German contemporary artist (1973–2023)

Simone Gilges (1973 – 11 August 2023) was a German contemporary artist and a founding member of the Honey-Suckle Company. She was also the publisher of "Freier", a magazine focused on mental health. She lived and worked in Berlin.

==Biography==
Simone Gilges was born in Bonn, West Germany in 1973. She studied Visual Communication at UdK Berlin University of the Arts, as well as Photography/Design at FH Dortmund. Her solo work has been exhibited widely internationally, including Galerie Giti Nourbakhsch, Berlin; Foxy Production, New York; Schirn Kunsthalle, Frankfurt; CAPC, Bordeaux; CRAC Alsace, France; pret a pARTager, Dakar, Senegal a.o.; Screen and Decor, Canada; Chelsea Art Museum, New York; Studio Voltaire, London; The John Institute, Zurich; Künstlerhaus Stuttgart; 4th Berlin Biennale, Gagosian Gallery, Hinterconti, Hamburg.
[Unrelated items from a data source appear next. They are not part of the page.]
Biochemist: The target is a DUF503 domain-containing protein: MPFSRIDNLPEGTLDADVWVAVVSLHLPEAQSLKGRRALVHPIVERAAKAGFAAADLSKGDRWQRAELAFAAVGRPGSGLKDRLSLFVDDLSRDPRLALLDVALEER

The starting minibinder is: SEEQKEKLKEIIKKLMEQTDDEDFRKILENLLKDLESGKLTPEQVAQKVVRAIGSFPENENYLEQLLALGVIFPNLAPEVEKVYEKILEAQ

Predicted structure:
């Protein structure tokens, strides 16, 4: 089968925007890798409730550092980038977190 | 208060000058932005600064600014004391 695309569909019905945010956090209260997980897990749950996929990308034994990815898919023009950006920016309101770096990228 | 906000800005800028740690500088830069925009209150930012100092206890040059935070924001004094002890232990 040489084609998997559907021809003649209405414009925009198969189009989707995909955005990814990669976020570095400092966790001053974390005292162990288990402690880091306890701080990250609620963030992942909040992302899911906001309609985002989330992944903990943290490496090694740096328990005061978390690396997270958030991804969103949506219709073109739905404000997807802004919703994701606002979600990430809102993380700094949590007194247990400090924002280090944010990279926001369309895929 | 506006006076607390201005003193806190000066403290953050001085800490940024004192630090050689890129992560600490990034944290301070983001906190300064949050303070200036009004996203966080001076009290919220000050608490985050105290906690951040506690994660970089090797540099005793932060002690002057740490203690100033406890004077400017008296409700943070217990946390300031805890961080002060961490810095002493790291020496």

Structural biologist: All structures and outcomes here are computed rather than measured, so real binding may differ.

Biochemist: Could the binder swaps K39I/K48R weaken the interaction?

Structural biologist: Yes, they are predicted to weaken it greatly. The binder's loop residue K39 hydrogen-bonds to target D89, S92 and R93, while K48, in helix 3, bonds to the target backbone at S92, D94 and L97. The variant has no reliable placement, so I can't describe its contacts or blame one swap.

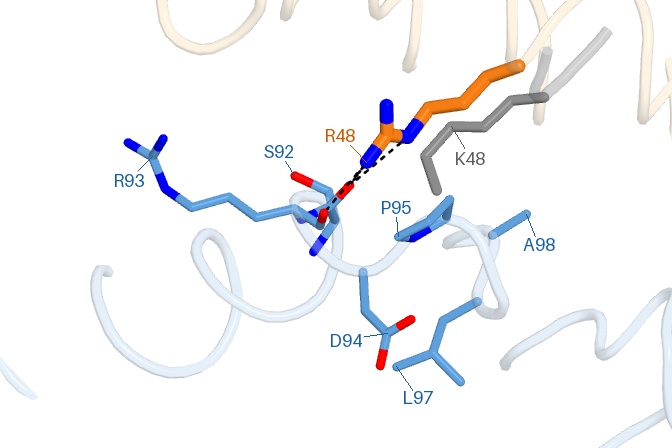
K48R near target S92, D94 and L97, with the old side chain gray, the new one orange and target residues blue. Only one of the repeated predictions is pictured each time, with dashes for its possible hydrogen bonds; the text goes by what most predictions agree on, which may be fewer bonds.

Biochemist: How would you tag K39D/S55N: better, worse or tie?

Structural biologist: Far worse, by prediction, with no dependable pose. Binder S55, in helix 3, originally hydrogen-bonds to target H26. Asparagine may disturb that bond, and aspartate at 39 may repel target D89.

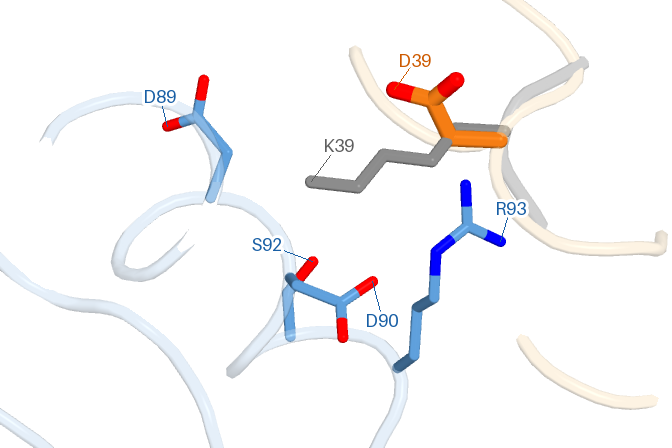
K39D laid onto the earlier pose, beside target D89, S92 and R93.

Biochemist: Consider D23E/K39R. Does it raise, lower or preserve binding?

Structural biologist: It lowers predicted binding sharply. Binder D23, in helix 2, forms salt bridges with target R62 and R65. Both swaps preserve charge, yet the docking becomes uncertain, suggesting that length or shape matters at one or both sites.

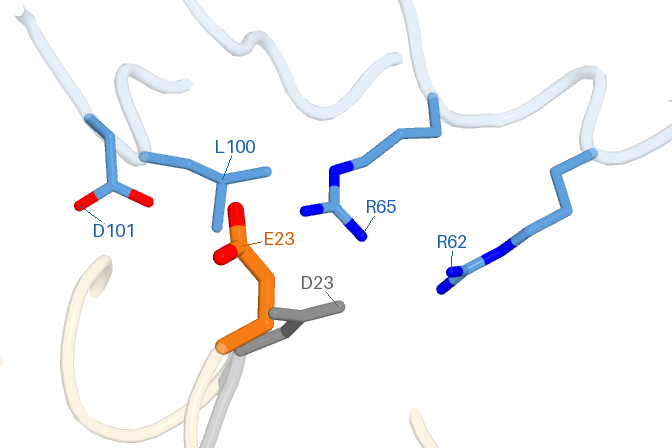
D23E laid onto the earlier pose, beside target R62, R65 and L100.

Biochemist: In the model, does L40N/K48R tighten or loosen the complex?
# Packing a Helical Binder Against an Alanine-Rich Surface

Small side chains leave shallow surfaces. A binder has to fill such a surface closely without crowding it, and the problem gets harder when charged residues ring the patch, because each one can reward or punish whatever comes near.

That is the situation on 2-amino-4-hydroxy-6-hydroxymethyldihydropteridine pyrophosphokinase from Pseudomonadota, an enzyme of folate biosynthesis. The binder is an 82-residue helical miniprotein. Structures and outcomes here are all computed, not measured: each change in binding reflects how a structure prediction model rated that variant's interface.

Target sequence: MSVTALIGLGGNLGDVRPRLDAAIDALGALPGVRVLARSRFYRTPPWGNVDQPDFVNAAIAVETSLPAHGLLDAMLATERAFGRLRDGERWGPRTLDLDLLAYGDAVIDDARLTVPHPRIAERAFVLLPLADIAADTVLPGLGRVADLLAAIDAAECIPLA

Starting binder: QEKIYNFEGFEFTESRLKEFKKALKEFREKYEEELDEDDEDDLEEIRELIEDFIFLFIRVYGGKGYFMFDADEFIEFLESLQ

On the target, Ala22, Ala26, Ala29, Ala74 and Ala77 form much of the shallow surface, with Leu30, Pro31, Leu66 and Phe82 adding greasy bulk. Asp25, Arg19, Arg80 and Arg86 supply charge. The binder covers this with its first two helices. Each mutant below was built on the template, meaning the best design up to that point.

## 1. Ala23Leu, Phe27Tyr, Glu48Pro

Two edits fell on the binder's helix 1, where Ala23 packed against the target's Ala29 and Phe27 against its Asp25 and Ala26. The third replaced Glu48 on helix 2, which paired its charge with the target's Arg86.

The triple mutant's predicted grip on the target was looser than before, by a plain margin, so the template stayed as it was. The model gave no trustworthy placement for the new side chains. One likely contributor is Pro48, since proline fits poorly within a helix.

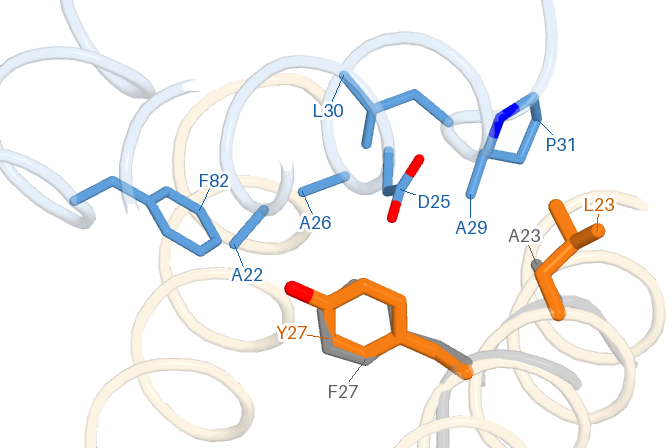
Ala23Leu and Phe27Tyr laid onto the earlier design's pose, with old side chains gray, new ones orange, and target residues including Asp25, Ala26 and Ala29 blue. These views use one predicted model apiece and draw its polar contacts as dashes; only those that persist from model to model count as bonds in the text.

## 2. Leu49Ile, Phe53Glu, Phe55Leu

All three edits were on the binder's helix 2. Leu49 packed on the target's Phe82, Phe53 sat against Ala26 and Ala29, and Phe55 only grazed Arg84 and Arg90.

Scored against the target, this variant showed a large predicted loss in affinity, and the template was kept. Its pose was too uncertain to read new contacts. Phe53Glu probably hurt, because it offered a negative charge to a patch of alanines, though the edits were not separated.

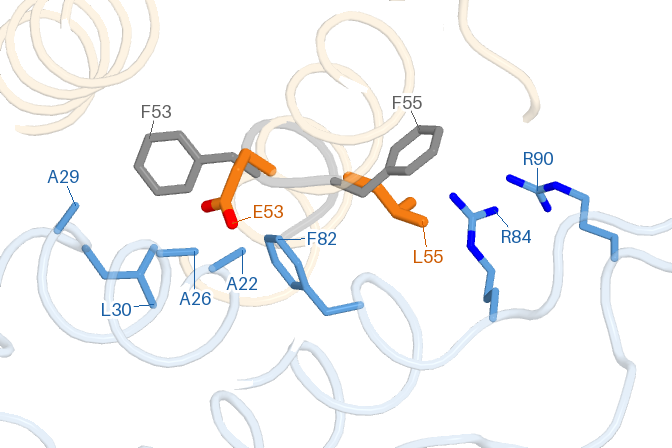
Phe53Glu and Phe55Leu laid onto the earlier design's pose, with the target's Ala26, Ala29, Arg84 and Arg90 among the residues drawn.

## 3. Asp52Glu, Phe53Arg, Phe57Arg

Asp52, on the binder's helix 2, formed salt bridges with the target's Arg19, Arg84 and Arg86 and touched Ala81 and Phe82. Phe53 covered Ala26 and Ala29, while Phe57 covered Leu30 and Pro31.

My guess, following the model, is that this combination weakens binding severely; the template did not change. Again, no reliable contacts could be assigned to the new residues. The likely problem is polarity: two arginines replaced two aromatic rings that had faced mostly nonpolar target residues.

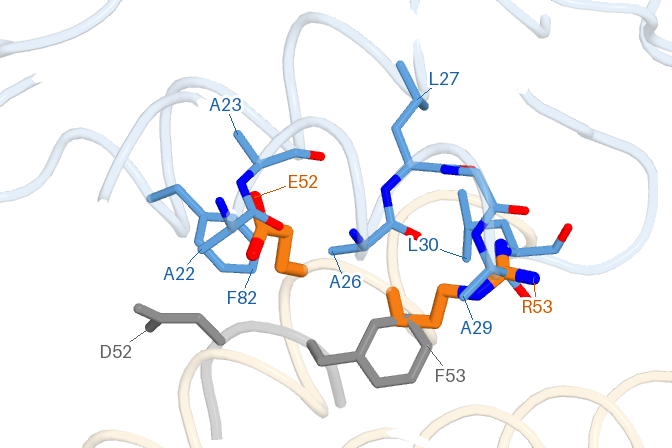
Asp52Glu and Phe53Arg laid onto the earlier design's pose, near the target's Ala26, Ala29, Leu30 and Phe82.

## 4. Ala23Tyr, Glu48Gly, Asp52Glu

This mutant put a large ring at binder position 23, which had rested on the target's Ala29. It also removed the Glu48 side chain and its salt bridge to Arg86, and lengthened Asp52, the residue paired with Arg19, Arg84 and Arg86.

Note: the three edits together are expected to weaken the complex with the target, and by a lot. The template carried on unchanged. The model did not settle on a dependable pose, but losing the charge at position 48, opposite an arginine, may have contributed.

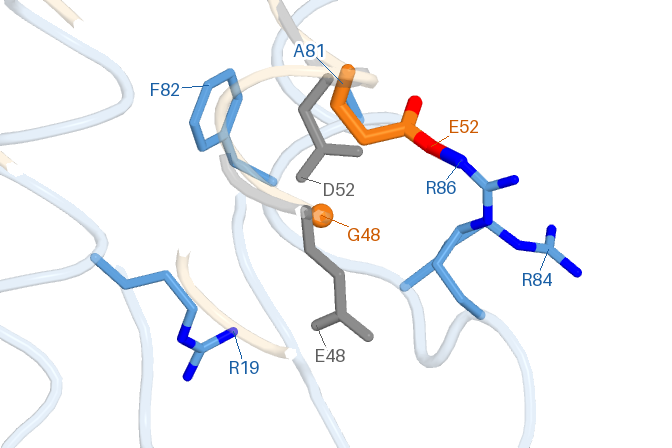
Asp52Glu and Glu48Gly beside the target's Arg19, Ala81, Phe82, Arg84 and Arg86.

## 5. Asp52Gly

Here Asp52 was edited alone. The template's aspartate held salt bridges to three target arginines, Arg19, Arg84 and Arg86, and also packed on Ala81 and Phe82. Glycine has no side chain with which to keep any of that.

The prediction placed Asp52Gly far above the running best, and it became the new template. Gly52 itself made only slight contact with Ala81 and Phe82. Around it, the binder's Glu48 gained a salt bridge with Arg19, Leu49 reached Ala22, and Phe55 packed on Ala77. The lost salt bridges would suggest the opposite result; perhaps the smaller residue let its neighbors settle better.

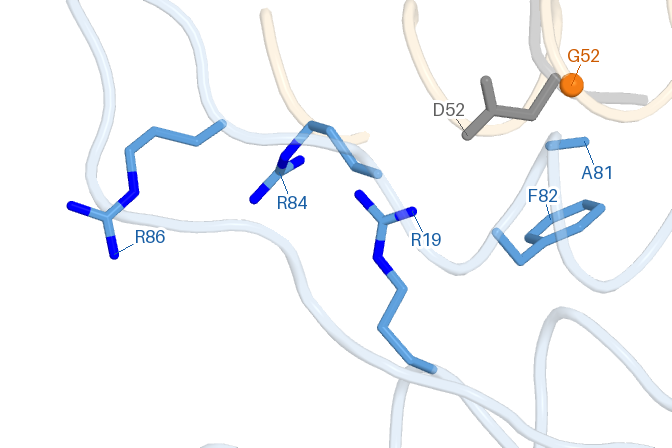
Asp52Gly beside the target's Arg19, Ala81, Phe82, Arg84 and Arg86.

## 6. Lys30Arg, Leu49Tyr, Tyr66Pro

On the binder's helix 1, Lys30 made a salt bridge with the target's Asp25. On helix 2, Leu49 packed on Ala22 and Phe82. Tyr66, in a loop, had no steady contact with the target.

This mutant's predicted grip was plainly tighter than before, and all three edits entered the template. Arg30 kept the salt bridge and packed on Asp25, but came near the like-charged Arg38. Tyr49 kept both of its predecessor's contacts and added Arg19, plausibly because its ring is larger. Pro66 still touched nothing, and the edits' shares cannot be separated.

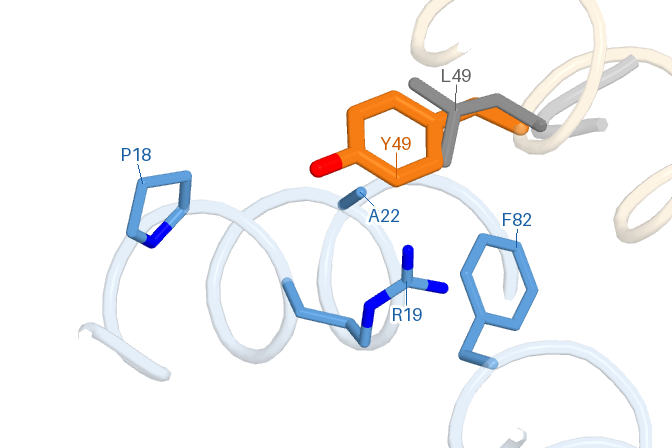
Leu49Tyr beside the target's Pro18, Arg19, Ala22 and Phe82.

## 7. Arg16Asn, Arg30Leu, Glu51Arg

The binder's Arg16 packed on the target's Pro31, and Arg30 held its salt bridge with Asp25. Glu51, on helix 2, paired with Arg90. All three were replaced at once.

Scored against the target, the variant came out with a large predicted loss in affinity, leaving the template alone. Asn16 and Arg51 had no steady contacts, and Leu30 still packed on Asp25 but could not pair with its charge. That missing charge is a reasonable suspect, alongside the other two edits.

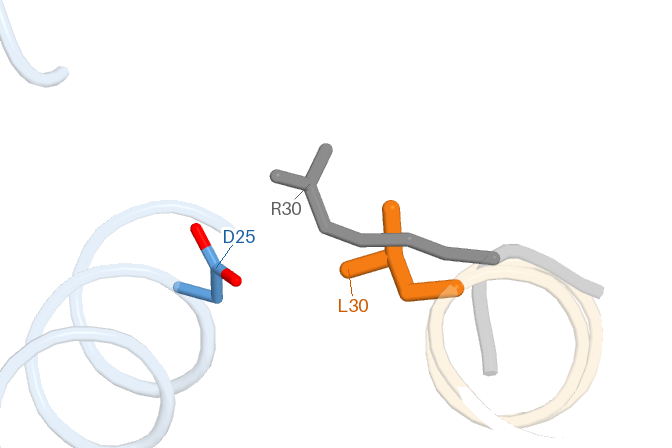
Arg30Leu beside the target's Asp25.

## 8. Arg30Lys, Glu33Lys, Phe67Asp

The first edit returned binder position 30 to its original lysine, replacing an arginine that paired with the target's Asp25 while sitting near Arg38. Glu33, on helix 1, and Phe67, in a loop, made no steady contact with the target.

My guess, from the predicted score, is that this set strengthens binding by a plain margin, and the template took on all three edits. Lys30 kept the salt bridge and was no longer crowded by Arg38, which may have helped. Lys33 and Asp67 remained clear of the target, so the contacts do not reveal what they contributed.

Honey Suckle Company has been exhibited at Frankfurter Kunstverein; Kunstverein Harburger Bahnhof, Hamburg; Kunsthalle Basel; Cubitt Gallery, London; Künstlerhaus Stuttgart; Sónar Festival, Barcelona; P.S.1 Contemporary Art Center, New York; Berlin Biennale 1.

Gilges died on 11 August 2023, at the age of 50.